REQUIRED ACTION: Among the records below, count the lines where "Brachyspira" occurs, and report that total alone.
═════ DATA FOR PROCESSING ═════
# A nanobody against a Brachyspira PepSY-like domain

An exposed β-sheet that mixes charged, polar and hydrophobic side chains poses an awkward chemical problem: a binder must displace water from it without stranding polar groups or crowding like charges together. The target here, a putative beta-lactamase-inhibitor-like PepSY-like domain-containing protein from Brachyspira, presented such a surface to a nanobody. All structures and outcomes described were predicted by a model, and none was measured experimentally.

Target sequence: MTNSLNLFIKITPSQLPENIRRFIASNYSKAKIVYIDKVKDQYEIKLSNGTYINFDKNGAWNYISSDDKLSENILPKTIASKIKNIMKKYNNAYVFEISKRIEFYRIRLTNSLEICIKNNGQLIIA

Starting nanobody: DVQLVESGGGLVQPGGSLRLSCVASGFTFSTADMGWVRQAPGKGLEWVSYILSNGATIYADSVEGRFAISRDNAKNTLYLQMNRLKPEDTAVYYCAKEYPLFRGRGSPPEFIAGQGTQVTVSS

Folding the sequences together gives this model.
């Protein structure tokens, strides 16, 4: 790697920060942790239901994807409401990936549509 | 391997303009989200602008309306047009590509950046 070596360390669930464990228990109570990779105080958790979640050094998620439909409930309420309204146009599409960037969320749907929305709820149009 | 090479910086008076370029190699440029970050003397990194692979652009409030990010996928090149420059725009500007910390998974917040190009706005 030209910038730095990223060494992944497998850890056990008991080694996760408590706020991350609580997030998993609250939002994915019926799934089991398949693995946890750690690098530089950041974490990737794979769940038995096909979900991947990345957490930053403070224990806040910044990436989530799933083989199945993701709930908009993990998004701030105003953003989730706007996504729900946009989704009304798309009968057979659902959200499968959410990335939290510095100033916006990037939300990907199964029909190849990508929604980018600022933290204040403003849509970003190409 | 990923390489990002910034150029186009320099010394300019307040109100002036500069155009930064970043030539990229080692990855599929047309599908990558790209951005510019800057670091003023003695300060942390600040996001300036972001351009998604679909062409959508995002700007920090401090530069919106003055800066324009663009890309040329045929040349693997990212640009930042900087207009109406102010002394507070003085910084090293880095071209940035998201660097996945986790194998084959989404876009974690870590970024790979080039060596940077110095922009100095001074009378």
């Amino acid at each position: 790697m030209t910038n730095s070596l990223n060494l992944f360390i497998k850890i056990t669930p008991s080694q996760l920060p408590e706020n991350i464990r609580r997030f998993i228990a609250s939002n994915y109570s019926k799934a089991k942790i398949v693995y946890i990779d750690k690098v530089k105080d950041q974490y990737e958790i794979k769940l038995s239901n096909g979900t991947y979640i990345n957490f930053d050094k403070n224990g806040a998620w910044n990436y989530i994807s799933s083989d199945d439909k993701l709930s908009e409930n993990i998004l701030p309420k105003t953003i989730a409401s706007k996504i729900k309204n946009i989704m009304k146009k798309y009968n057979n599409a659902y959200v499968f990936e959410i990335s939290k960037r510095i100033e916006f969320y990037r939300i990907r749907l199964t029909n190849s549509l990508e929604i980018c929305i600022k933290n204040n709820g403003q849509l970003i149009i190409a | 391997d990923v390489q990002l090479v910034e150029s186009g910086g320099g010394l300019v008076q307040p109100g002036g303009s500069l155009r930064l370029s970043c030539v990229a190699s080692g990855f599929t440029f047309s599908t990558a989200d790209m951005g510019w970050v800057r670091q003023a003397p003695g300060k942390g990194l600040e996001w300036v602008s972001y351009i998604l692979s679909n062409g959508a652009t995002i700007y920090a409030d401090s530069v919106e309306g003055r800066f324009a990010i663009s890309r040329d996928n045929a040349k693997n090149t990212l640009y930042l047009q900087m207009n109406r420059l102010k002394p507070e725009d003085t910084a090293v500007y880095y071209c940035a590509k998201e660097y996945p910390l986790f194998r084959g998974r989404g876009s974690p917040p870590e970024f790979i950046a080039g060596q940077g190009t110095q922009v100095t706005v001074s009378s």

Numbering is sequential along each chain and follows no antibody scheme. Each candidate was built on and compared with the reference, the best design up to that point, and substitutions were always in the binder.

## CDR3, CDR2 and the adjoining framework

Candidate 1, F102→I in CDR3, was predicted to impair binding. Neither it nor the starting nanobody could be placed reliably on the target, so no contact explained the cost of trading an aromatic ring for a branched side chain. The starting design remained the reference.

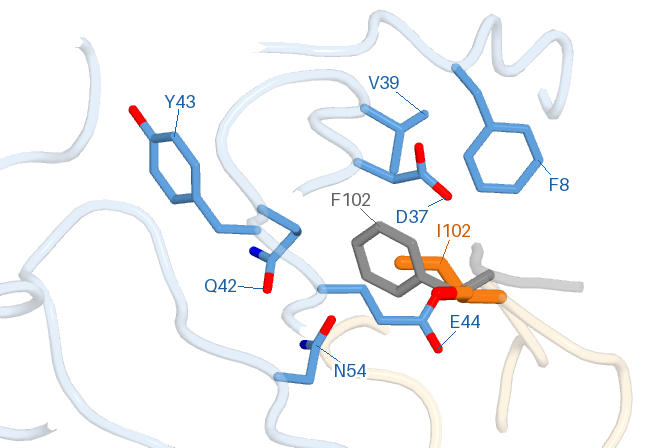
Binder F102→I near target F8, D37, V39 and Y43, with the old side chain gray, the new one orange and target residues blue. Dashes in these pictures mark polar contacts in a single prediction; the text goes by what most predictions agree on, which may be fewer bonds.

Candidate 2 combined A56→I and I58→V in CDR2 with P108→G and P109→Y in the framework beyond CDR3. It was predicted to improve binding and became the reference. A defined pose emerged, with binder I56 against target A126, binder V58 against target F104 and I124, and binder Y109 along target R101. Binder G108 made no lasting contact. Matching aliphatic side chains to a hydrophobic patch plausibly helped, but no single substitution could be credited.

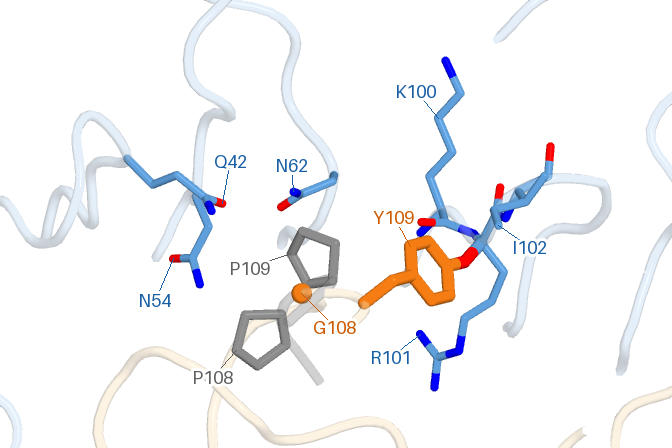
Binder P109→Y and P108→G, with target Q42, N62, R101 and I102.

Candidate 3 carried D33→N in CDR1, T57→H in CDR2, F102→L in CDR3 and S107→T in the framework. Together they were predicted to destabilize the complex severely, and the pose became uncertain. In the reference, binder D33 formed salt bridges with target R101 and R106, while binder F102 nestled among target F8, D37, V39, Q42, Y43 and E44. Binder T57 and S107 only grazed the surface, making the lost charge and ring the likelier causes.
═════
YOUR RESPONSE: 2